Correlation Between Ford and AEye
Can any of the company-specific risk be diversified away by investing in both Ford and AEye at the same time? Although using a correlation coefficient on its own may not help to predict future stock returns, this module helps to understand the diversifiable risk of combining Ford and AEye into the same portfolio, which is an essential part of the fundamental portfolio management process.
By analyzing existing cross correlation between Ford Motor and AEye Inc, you can compare the effects of market volatilities on Ford and AEye and check how they will diversify away market risk if combined in the same portfolio for a given time horizon. You can also utilize pair trading strategies of matching a long position in Ford with a short position of AEye. Check out your portfolio center. Please also check ongoing floating volatility patterns of Ford and AEye.
Diversification Opportunities for Ford and AEye
Weak diversification
The 3 months correlation between Ford and AEye is 0.32. Overlapping area represents the amount of risk that can be diversified away by holding Ford Motor and AEye Inc in the same portfolio, assuming nothing else is changed. The correlation between historical prices or returns on AEye Inc and Ford is a relative statistical measure of the degree to which these equity instruments tend to move together. The correlation coefficient measures the extent to which returns on Ford Motor are associated (or correlated) with AEye. Values of the correlation coefficient range from -1 to +1, where. The correlation of zero (0) is possible when the price movement of AEye Inc has no effect on the direction of Ford i.e., Ford and AEye go up and down completely randomly.

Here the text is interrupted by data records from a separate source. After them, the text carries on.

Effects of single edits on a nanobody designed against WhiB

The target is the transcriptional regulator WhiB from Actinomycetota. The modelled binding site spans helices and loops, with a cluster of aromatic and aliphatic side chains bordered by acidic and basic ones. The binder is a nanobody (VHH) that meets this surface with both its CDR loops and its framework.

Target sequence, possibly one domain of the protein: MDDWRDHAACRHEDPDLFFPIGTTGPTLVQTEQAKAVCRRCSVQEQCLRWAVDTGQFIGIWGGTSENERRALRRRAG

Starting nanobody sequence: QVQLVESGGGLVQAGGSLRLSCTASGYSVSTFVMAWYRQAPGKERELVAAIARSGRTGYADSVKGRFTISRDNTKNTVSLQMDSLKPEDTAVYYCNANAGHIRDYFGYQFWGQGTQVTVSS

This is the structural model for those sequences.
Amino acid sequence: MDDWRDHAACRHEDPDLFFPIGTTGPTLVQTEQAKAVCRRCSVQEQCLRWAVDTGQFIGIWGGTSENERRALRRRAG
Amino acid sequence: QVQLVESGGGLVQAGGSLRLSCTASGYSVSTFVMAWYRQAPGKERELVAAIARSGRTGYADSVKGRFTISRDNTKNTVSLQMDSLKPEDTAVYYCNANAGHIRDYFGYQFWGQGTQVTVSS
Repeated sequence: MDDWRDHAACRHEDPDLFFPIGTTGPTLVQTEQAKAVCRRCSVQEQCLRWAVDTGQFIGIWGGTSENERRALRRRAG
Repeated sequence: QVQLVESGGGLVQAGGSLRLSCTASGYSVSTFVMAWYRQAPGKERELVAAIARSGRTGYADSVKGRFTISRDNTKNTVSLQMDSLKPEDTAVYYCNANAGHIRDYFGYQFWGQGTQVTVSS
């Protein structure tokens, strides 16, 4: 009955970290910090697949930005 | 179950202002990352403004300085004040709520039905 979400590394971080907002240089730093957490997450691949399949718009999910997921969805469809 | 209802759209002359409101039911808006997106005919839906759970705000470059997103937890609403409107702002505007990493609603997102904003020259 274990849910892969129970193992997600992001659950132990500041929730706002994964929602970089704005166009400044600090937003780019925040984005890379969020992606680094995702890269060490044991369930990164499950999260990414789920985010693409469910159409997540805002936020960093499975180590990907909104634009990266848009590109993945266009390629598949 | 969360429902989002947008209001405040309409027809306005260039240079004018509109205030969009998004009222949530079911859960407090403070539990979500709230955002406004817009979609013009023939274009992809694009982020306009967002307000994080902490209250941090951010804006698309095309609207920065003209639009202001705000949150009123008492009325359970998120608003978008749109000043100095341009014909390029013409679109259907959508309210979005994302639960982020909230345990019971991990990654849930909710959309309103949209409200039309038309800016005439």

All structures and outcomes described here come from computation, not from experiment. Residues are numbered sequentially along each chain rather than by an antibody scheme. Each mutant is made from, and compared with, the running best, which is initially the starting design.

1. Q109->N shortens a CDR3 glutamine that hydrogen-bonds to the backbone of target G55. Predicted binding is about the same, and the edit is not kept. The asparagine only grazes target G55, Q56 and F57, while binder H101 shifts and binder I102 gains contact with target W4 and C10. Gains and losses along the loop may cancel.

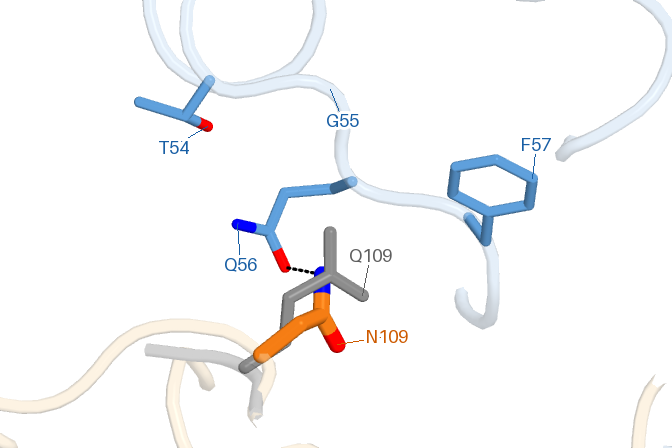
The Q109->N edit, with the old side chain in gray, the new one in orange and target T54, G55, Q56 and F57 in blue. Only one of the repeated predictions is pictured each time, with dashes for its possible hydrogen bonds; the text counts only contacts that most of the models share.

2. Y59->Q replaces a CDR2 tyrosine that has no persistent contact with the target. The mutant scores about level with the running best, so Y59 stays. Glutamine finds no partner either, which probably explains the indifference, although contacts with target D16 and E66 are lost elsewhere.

Pair Corralation between Ford and AEye
Taking into account the 90-day investment horizon Ford is expected to generate 114.68 times less return on investment than AEye. But when comparing it to its historical volatility, Ford Motor is 12.99 times less risky than AEye. It trades about 0.01 of its potential returns per unit of risk. AEye Inc is currently generating about 0.1 of returns per unit of risk over similar time horizon. If you would invest 11.00 in AEye Inc on August 29, 2024 and sell it today you would lose (9.50) from holding AEye Inc or give up 86.36% of portfolio value over 90 days.

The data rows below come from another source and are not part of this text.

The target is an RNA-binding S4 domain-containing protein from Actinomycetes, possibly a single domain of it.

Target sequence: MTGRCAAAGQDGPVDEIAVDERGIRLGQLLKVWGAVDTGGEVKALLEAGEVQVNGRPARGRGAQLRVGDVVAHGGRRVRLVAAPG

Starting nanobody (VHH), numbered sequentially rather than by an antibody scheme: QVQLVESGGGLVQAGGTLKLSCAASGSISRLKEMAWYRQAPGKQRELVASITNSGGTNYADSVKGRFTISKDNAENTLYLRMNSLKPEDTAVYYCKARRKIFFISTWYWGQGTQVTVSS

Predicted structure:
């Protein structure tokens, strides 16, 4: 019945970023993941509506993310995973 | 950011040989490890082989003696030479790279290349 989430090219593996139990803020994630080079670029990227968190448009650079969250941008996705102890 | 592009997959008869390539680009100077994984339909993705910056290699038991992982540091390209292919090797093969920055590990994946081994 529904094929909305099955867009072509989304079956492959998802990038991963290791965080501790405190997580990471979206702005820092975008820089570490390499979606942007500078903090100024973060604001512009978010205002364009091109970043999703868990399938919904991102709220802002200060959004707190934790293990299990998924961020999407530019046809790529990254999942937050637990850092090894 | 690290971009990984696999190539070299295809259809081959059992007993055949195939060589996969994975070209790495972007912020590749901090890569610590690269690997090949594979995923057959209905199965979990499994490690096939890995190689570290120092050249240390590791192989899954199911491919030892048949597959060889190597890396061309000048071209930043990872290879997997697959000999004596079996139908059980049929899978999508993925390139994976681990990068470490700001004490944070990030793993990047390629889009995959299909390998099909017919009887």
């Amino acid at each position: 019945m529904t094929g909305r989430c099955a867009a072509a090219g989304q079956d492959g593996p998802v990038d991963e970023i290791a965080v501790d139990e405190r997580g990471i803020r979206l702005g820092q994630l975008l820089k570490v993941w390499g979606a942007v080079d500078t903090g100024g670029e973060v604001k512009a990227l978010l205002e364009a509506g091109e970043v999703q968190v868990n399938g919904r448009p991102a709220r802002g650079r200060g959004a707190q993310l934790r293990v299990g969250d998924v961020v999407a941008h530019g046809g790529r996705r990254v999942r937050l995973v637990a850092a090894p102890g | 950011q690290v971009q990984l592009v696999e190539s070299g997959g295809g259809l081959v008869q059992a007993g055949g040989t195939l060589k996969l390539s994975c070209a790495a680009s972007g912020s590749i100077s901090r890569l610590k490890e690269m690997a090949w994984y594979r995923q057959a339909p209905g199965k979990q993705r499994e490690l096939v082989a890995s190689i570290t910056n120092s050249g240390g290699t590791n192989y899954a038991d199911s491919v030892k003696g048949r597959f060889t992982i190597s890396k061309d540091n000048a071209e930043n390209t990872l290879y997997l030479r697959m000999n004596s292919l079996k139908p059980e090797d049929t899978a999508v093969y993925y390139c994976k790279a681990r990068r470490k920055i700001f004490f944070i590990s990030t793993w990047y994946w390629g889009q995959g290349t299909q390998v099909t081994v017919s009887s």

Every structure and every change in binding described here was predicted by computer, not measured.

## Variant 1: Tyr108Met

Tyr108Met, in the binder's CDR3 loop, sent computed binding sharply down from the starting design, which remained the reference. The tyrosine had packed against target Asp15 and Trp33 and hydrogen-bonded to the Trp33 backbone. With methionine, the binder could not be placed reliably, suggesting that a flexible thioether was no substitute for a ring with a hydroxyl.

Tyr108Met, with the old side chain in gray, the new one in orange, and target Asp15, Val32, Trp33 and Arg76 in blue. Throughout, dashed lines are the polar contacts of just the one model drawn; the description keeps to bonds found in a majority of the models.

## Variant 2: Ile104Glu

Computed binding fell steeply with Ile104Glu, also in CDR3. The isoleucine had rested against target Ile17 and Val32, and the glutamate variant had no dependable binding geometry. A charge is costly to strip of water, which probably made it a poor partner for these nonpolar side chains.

Time Period | 3 Months [change] |
Direction | Moves Together |
Strength | Very Weak |
Accuracy | 100.0% |
Values | Daily Returns |
Ford Motor vs. AEye Inc
Performance |
Timeline |
Ford Motor |
AEye Inc |
Ford and AEye Volatility Contrast
Predicted Return Density |
Returns |
Pair Trading with Ford and AEye
The main advantage of trading using opposite Ford and AEye positions is that it hedges away some unsystematic risk. Because of two separate transactions, even if Ford position performs unexpectedly, AEye can make up some of the losses. Pair trading also minimizes risk from directional movements in the market. For example, if an entire industry or sector drops because of unexpected headlines, the short position in AEye will offset losses from the drop in AEye's long position.The idea behind Ford Motor and AEye Inc pairs trading is to make the combined position market-neutral, meaning the overall market's direction will not affect its win or loss (or potential downside or upside). This can be achieved by designing a pairs trade with two highly correlated stocks or equities that operate in a similar space or sector, making it possible to obtain profits through simple and relatively low-risk investment.AEye vs. Faraday Future Intelligent | AEye vs. Innoviz Technologies | AEye vs. Aeye Inc | AEye vs. Xos Equity Warrants |
Check out your portfolio center.Note that this page's information should be used as a complementary analysis to find the right mix of equity instruments to add to your existing portfolios or create a brand new portfolio. You can also try the Balance Of Power module to check stock momentum by analyzing Balance Of Power indicator and other technical ratios.